Lima pemanah putra dan lima pemanah putri tengah digenjot dalam latihan rutin di lapangan SMP 15. Enam pemanah lain untuk melengkapi 16 pemanah yang akan mewakili Semarang pada Perprov tahun depan akan diambil dari atlet yang menonjol pada klub panahan setempat.

Perpani Semarang yakin pada 2018 nanti akan mampu berbicara banyak. Pasalnya para pemanah yang ditunjuk telah mencapai hasil yang baik dalam beberapa kejuaraan.

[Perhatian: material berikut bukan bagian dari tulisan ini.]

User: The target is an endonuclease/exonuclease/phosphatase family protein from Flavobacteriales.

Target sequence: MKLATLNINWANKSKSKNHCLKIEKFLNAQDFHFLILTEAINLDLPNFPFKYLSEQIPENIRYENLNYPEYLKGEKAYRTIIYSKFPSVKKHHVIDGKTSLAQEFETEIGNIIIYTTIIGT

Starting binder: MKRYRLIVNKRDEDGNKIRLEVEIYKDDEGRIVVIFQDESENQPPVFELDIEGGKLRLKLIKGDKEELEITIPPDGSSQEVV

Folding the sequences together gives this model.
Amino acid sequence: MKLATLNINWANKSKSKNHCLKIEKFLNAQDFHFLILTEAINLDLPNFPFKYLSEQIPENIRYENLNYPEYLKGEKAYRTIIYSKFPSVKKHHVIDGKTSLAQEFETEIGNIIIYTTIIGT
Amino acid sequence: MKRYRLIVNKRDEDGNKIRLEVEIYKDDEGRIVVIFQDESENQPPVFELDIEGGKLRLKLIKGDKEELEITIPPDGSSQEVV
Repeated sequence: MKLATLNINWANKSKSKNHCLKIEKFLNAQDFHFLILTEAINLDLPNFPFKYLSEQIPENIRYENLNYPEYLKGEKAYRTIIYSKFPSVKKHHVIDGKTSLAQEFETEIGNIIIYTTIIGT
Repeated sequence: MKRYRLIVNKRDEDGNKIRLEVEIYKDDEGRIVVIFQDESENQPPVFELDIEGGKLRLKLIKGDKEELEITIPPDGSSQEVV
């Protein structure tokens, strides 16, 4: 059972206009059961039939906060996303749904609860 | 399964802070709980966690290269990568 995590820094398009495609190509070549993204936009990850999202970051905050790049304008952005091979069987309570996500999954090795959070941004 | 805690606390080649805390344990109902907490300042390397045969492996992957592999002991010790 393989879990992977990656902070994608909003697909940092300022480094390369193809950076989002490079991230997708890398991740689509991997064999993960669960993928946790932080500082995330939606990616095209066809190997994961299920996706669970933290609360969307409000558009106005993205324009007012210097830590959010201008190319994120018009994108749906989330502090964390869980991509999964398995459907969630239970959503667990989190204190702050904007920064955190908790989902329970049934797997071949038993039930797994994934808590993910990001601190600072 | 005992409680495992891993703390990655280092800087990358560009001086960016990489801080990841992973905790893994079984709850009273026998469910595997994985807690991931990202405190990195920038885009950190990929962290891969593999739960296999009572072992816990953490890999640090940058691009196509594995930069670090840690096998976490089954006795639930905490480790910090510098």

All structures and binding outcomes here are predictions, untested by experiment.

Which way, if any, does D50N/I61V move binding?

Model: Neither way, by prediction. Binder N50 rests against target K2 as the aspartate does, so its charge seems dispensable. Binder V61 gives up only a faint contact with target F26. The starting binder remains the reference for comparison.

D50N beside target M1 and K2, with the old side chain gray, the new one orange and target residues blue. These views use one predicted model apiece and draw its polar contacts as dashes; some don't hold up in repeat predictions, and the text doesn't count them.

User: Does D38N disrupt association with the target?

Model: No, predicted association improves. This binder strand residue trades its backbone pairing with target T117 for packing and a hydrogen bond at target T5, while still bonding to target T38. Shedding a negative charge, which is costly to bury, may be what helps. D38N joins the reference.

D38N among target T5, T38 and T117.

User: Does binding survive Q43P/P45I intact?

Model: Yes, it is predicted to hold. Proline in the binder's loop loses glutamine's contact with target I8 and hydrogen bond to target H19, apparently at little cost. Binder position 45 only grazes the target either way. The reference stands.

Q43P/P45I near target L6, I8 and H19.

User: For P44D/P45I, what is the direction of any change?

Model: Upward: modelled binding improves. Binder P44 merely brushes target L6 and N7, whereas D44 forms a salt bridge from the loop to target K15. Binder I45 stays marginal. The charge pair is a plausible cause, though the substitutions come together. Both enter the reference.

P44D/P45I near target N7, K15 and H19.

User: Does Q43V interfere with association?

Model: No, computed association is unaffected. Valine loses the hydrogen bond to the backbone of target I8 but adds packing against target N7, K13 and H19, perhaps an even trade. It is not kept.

“Untuk mendukung itu, kami juga merancang agenda try out bagi atlet. Terdekat, mereka akan terjun pada Kejurnas Panahan di Yogyakarta. Program uji coba ini sangat penting untuk menambah pengalaman bertanding pemanah. Kini kami mengandalkan pemanah muda untuk pra-porprov,” kata Sigid.

Program uji coba tersebut dilakukan untuk mengukur kemampuan atlet selama latihan. Selain melatih akurasi, pemanah juga menjalani latihan fisik untuk membentuk otot lengan, sehingga menghasilkan bentangan yang maksimal.

Uji coba tersebut untuk mengukur kemampuan atlet selama menjalani latihan. Pihaknya masih menunggu waktu dan tempat pelaksanaan babak kualifikasi Porprov Jateng 2018 nanti. Selain fokus pada akurasi, pemanah juga menjalani latihan fisik. Tujuannya untuk membentuk otot lengan, sehingga menghasilkan bentangan yang maksimal.

“Akurasi sangat dipengaruhi pada kekuatan otot lengan. Secara perlahan, kami membentuk otot pemanah dibarengi dengan teknik,” jelasnya.